**WHAT YOU NEED TO DO**:
Return precisely the opening lines of the listing below, ending with the line that contains "16, 4: 019996193809400086977040949602792991976001120096".

**AVAILABLE RECORDS**:
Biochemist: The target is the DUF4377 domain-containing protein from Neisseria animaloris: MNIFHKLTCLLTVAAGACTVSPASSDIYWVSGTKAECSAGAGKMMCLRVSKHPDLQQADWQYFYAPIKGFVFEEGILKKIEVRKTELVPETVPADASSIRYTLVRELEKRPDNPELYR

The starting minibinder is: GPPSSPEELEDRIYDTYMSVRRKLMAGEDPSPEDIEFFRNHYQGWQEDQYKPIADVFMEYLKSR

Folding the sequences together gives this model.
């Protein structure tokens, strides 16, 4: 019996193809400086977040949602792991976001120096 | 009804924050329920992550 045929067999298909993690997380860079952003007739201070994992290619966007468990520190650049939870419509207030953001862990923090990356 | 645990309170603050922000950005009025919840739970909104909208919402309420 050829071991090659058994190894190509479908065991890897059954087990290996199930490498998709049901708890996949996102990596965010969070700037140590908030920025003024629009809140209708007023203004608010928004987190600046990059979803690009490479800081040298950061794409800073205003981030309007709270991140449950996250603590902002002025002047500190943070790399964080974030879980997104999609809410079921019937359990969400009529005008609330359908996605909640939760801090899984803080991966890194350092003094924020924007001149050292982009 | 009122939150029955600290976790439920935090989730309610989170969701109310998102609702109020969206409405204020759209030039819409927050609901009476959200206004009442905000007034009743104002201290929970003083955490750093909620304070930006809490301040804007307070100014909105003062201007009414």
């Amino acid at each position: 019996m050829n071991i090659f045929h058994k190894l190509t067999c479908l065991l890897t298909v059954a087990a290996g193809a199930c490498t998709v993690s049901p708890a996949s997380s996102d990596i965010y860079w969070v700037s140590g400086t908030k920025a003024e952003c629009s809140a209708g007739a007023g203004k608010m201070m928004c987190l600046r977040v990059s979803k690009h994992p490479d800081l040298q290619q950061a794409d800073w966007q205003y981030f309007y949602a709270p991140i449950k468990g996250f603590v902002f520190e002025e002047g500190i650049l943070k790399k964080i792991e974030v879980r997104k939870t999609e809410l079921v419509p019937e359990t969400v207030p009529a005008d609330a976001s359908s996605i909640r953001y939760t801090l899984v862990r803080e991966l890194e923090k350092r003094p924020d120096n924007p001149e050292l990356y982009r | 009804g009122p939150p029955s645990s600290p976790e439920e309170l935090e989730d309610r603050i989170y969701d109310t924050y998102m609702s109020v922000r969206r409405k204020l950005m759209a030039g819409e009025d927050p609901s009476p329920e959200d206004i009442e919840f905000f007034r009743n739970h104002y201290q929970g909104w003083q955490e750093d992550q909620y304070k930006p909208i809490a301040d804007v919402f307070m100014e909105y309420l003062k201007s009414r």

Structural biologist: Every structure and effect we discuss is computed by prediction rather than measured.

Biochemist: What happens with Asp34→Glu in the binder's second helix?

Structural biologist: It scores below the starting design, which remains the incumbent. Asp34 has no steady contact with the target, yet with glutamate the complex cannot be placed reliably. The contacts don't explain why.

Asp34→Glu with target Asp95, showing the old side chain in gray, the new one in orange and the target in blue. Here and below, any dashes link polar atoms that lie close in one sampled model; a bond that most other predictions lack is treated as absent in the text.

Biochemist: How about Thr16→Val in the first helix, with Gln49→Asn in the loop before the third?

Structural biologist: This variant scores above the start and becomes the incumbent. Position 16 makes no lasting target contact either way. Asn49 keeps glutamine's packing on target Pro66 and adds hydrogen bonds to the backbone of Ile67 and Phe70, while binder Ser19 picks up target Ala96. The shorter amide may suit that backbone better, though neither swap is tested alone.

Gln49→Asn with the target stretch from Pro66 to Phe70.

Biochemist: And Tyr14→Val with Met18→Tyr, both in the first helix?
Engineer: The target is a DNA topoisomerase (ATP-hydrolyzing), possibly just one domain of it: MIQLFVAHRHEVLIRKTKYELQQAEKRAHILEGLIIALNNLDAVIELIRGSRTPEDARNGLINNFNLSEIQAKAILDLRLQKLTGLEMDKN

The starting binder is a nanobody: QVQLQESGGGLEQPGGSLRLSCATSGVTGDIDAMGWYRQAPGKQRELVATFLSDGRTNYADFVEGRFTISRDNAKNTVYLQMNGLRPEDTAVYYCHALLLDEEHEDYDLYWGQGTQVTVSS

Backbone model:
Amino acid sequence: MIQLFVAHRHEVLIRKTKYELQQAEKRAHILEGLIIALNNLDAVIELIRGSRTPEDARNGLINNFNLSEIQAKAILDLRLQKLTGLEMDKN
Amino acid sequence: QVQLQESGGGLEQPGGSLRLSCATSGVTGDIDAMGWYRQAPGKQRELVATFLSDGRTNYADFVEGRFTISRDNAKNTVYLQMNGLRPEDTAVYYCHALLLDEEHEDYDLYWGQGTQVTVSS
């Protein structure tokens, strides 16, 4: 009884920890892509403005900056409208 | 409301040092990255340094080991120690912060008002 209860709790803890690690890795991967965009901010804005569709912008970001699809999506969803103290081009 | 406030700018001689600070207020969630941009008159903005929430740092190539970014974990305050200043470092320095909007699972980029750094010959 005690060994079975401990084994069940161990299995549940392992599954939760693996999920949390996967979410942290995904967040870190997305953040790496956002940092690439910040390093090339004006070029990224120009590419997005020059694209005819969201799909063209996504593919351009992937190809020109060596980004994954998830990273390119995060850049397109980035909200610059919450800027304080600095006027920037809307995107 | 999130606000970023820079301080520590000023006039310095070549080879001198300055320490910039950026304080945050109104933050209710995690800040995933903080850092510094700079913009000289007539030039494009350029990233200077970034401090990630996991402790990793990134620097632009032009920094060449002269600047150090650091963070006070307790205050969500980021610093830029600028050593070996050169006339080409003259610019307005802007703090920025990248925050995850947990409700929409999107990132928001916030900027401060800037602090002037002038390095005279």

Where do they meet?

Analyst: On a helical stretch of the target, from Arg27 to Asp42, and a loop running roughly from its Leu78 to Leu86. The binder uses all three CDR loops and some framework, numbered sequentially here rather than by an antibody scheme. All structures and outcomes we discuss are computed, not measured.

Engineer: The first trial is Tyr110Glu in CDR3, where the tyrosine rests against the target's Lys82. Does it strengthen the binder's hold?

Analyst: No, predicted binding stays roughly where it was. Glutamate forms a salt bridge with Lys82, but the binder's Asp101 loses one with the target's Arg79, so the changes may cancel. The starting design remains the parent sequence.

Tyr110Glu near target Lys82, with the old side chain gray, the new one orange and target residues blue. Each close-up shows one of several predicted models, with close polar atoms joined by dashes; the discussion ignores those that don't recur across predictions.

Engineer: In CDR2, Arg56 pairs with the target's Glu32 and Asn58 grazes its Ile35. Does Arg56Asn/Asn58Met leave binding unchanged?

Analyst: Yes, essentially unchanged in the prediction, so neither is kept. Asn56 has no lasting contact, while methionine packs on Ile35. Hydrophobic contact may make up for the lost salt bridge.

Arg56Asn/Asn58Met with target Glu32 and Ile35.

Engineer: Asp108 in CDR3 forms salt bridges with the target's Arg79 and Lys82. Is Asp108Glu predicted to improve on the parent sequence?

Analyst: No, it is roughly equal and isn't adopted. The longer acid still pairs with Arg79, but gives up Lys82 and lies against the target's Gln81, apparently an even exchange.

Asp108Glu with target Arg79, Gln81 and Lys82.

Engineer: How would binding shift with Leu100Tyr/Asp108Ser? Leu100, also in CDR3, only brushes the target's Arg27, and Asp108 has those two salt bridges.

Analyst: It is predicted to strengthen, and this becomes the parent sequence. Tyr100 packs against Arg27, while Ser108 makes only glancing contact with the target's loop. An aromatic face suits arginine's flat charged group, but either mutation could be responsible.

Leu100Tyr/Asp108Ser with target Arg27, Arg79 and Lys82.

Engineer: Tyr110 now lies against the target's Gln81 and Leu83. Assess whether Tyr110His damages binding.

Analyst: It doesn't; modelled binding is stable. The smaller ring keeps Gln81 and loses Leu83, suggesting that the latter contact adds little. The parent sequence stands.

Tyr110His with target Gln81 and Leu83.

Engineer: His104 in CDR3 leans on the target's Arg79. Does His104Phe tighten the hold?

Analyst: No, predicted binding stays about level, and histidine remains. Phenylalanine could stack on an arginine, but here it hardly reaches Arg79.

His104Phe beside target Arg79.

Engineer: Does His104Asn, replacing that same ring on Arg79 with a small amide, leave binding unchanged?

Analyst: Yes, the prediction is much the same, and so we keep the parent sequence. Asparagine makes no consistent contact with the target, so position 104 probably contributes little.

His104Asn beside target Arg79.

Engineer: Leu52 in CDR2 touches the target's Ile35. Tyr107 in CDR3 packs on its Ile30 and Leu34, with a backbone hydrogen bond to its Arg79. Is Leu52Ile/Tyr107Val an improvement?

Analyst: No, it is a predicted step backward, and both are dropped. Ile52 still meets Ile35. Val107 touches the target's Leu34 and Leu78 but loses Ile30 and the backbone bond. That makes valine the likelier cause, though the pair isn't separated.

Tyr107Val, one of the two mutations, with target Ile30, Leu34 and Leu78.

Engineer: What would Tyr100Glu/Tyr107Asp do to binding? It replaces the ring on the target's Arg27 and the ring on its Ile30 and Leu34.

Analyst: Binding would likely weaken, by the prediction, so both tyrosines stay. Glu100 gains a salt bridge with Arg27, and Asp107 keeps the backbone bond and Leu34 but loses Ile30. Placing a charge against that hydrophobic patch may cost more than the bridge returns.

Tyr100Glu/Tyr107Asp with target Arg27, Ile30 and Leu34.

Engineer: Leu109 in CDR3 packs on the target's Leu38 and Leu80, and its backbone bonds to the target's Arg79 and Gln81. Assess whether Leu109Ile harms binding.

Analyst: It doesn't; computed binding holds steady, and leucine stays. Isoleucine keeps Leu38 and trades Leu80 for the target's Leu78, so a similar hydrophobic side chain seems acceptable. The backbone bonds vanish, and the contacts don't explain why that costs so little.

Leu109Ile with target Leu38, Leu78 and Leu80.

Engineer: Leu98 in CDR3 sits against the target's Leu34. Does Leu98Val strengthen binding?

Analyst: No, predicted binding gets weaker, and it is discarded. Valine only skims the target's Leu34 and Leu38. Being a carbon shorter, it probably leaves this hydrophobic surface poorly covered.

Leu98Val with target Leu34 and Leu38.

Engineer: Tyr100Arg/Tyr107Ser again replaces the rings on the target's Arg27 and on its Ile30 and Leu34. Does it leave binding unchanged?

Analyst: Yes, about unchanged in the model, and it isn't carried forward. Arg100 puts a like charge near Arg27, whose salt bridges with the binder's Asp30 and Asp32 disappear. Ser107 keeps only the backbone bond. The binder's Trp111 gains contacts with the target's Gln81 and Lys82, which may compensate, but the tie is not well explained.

**TASK RESPONSE**:
Biochemist: The target is the DUF4377 domain-containing protein from Neisseria animaloris: MNIFHKLTCLLTVAAGACTVSPASSDIYWVSGTKAECSAGAGKMMCLRVSKHPDLQQADWQYFYAPIKGFVFEEGILKKIEVRKTELVPETVPADASSIRYTLVRELEKRPDNPELYR

The starting minibinder is: GPPSSPEELEDRIYDTYMSVRRKLMAGEDPSPEDIEFFRNHYQGWQEDQYKPIADVFMEYLKSR

Folding the sequences together gives this model.
């Protein structure tokens, strides 16, 4: 019996193809400086977040949602792991976001120096 | 009804924050329920992550 045929067999298909993690997380860079952003007739201070994992290619966007468990520190650049939870419509207030953001862990923090990356 | 645990309170603050922000950005009025919840739970909104909208919402309420 050829071991090659058994190894190509479908065991890897059954087990290996199930490498998709049901708890996949996102990596965010969070700037140590908030920025003024629009809140209708007023203004608010928004987190600046990059979803690009490479800081040298950061794409800073205003981030309007709270991140449950996250603590902002002025002047500190943070790399964080974030879980997104999609809410079921019937359990969400009529005008609330359908996605909640939760801090899984803080991966890194350092003094924020924007001149050292982009 | 009122939150029955600290976790439920935090989730309610989170969701109310998102609702109020969206409405204020759209030039819409927050609901009476959200206004009442905000007034009743104002201290929970003083955490750093909620304070930006809490301040804007307070100014909105003062201007009414």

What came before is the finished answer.